Chapter 3:  “Googolplex.”  We are back to the present.
1.    Describe Oskar’s state of mind “even after a year.”
2.    Why does Oskar go into his father’s closet?  What does he discover? What sends Oskar on his new found quest? Why is this important to the theme? What is the important clue about the envelope?
3.    What does writing accomplish for Oskar?  Who does he write to?
4.    What is a common theme in the images in Oskar’s scrapbook, “Stuff that Happened to Me,” suggest?  What is the message that connects the images?
5.    Why is Oskar silent about his father’s messages?  What role does silence play in healing?
Chapter 4:  “My Feelings.”  This chapter begins with a letter to Oskar, dated 12 September 2003, from his grandmother.
1.    What is symbolic about letters?  How are they used to connect the past with the present?  Why is this significant to a theme?
2.     “We never talked about the past” Who says this and why is this relevant?

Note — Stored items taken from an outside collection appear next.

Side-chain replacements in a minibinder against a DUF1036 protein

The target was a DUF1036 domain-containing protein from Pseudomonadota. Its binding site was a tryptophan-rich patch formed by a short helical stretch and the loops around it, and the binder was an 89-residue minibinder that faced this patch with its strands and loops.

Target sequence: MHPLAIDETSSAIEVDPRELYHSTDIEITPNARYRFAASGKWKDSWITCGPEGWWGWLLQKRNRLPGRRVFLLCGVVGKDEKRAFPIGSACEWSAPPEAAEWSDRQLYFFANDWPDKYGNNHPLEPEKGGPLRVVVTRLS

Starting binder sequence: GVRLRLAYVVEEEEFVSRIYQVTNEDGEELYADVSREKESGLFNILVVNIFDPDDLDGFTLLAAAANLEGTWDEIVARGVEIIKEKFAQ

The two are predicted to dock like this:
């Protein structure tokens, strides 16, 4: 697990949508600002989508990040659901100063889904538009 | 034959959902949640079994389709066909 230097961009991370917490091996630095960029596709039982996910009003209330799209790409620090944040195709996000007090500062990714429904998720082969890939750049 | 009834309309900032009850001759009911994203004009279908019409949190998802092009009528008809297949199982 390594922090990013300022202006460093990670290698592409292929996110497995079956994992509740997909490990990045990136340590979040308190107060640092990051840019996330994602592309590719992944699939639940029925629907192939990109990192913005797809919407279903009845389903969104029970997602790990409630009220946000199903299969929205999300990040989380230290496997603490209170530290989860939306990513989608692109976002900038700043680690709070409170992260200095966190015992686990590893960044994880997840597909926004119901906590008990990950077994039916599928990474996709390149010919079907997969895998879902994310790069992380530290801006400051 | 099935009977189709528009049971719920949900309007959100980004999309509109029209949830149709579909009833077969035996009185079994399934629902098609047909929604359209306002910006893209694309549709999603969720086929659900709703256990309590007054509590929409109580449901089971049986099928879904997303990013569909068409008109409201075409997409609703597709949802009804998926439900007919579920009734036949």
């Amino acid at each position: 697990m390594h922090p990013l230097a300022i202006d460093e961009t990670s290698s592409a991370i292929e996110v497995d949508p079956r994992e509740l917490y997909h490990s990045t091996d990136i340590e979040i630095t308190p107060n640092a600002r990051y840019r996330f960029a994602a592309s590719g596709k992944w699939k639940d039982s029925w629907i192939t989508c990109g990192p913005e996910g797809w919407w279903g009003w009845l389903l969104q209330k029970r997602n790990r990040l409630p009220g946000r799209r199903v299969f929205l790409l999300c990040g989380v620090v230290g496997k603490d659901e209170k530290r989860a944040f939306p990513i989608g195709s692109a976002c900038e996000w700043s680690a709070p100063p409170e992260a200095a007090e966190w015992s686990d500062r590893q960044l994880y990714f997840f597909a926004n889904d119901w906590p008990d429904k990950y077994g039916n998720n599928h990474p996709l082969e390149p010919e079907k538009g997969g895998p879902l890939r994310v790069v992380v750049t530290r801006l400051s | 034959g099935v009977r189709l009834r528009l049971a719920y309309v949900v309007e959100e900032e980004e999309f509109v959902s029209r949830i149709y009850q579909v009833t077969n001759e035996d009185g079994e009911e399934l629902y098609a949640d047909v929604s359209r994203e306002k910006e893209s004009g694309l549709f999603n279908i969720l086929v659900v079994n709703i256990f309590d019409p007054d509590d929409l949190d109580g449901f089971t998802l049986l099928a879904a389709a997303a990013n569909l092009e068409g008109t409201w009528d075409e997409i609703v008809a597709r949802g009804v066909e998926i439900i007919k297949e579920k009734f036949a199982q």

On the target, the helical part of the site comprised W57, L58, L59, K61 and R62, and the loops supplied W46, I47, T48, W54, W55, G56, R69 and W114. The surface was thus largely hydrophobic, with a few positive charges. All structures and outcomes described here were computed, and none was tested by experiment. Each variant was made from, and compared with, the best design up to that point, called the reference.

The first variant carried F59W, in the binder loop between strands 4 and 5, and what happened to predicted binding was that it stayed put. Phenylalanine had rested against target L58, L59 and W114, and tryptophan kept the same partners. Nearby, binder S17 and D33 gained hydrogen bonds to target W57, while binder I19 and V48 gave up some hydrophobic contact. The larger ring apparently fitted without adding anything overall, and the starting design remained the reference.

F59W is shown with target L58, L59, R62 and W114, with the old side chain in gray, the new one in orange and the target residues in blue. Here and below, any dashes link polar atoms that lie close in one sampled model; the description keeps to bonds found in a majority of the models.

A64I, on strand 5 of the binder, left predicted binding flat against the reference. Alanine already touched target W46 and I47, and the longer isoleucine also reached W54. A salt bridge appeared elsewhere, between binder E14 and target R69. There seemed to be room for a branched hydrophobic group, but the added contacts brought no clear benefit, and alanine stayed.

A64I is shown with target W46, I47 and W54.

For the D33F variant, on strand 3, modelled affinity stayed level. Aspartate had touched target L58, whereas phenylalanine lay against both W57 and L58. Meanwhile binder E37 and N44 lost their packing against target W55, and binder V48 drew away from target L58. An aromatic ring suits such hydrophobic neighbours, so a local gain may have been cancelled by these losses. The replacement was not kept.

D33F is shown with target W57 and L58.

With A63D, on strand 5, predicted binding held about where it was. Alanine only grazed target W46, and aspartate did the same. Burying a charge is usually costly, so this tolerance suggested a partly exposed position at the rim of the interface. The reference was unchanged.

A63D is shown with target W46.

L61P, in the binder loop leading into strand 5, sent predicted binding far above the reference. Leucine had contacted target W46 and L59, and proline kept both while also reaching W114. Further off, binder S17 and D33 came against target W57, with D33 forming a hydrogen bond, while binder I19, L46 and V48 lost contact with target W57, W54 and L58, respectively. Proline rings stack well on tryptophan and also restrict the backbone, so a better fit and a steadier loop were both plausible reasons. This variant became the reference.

3.    Why does Oskar’s grandmother want to marry Thomas Schell, Sr.?
4.    What can’t Thomas erase from his memory?
5.    Why do they agree not to use German?

Chapter 5:  “The Only Animal.”  More disappointments for Oskar.
1.    What is symbolic about “heavy boots”?  Who experiences “heavy boots”?
2.    “The Only Animal” in Abby Black’s townhouse is an elephant.  Where is the picture located? What does an elephant symbolize?  How does this relate to voice and identity?
3.    Why does Oskar lie to his grandmother?
4.    Explain what is on Oskar’s card as shown on page 99.  How do you interpret this?
5.    What type of symbol is the Nature Hike Anklet?  What does it symbolize?